[Provided information Boundary: Start]

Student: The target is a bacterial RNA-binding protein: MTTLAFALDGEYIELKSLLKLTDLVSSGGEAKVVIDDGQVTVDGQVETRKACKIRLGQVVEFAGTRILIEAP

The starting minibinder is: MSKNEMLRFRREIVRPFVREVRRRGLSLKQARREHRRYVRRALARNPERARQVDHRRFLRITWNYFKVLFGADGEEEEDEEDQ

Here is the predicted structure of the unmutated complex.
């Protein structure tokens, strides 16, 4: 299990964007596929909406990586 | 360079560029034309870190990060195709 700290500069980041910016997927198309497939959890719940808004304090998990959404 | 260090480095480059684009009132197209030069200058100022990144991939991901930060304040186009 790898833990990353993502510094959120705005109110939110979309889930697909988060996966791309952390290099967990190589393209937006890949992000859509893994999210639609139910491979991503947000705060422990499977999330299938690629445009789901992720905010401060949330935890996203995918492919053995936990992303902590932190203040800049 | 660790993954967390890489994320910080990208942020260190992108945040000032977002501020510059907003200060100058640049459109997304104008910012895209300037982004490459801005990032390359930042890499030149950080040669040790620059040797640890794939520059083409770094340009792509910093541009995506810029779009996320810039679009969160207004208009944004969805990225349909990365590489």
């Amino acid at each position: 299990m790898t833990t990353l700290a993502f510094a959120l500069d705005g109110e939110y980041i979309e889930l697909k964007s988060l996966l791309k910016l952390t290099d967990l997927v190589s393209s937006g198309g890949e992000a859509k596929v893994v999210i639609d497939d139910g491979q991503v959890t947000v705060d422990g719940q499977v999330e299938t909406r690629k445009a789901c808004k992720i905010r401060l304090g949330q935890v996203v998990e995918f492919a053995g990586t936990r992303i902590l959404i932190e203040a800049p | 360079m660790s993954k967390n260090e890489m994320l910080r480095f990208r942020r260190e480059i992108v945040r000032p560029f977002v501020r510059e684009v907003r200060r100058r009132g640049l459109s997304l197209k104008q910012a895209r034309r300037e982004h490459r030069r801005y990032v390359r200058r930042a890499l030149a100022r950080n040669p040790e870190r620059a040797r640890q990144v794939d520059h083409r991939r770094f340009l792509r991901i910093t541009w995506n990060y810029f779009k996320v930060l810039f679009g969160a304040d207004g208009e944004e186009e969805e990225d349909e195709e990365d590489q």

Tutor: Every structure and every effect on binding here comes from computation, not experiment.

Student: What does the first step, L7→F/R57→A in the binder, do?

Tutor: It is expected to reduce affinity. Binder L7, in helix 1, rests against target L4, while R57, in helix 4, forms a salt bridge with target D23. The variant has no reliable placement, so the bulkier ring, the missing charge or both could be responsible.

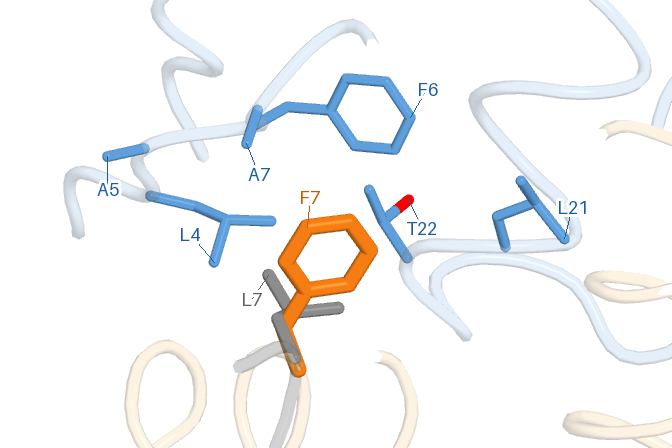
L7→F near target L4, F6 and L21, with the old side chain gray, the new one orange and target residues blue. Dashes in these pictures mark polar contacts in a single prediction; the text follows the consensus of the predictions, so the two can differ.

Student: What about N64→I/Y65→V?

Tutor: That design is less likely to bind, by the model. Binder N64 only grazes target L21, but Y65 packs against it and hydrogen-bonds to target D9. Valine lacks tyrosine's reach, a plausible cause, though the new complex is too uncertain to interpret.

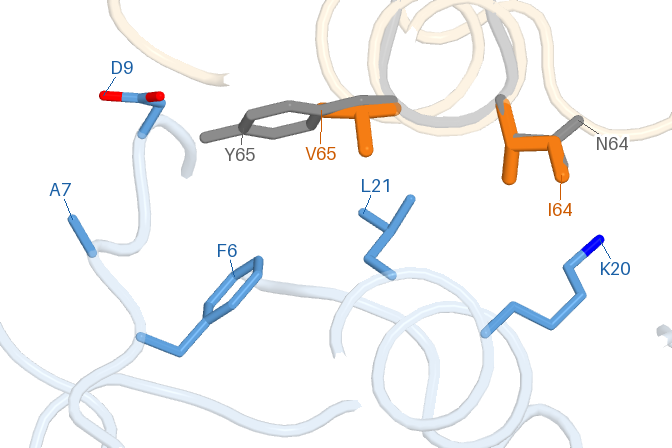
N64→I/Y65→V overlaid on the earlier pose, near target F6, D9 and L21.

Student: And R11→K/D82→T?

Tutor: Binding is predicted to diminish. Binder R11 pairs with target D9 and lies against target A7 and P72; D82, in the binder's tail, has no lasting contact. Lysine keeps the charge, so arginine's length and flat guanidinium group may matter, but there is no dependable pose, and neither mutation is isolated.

[Provided information Boundary: End]

Directions for this task
Aside from its pictures, the listing must be given again in full, exactly as it appears.

Result
Student: The target is a bacterial RNA-binding protein: MTTLAFALDGEYIELKSLLKLTDLVSSGGEAKVVIDDGQVTVDGQVETRKACKIRLGQVVEFAGTRILIEAP

The starting minibinder is: MSKNEMLRFRREIVRPFVREVRRRGLSLKQARREHRRYVRRALARNPERARQVDHRRFLRITWNYFKVLFGADGEEEEDEEDQ

Here is the predicted structure of the unmutated complex.
């Protein structure tokens, strides 16, 4: 299990964007596929909406990586 | 360079560029034309870190990060195709 700290500069980041910016997927198309497939959890719940808004304090998990959404 | 260090480095480059684009009132197209030069200058100022990144991939991901930060304040186009 790898833990990353993502510094959120705005109110939110979309889930697909988060996966791309952390290099967990190589393209937006890949992000859509893994999210639609139910491979991503947000705060422990499977999330299938690629445009789901992720905010401060949330935890996203995918492919053995936990992303902590932190203040800049 | 660790993954967390890489994320910080990208942020260190992108945040000032977002501020510059907003200060100058640049459109997304104008910012895209300037982004490459801005990032390359930042890499030149950080040669040790620059040797640890794939520059083409770094340009792509910093541009995506810029779009996320810039679009969160207004208009944004969805990225349909990365590489």
């Amino acid at each position: 299990m790898t833990t990353l700290a993502f510094a959120l500069d705005g109110e939110y980041i979309e889930l697909k964007s988060l996966l791309k910016l952390t290099d967990l997927v190589s393209s937006g198309g890949e992000a859509k596929v893994v999210i639609d497939d139910g491979q991503v959890t947000v705060d422990g719940q499977v999330e299938t909406r690629k445009a789901c808004k992720i905010r401060l304090g949330q935890v996203v998990e995918f492919a053995g990586t936990r992303i902590l959404i932190e203040a800049p | 360079m660790s993954k967390n260090e890489m994320l910080r480095f990208r942020r260190e480059i992108v945040r000032p560029f977002v501020r510059e684009v907003r200060r100058r009132g640049l459109s997304l197209k104008q910012a895209r034309r300037e982004h490459r030069r801005y990032v390359r200058r930042a890499l030149a100022r950080n040669p040790e870190r620059a040797r640890q990144v794939d520059h083409r991939r770094f340009l792509r991901i910093t541009w995506n990060y810029f779009k996320v930060l810039f679009g969160a304040d207004g208009e944004e186009e969805e990225d349909e195709e990365d590489q």

Tutor: Every structure and every effect on binding here comes from computation, not experiment.

Student: What does the first step, L7→F/R57→A in the binder, do?

Tutor: It is expected to reduce affinity. Binder L7, in helix 1, rests against target L4, while R57, in helix 4, forms a salt bridge with target D23. The variant has no reliable placement, so the bulkier ring, the missing charge or both could be responsible.

L7→F near target L4, F6 and L21, with the old side chain gray, the new one orange and target residues blue. Dashes in these pictures mark polar contacts in a single prediction; the text follows the consensus of the predictions, so the two can differ.

Student: What about N64→I/Y65→V?

Tutor: That design is less likely to bind, by the model. Binder N64 only grazes target L21, but Y65 packs against it and hydrogen-bonds to target D9. Valine lacks tyrosine's reach, a plausible cause, though the new complex is too uncertain to interpret.

N64→I/Y65→V overlaid on the earlier pose, near target F6, D9 and L21.

Student: And R11→K/D82→T?

Tutor: Binding is predicted to diminish. Binder R11 pairs with target D9 and lies against target A7 and P72; D82, in the binder's tail, has no lasting contact. Lysine keeps the charge, so arginine's length and flat guanidinium group may matter, but there is no dependable pose, and neither mutation is isolated.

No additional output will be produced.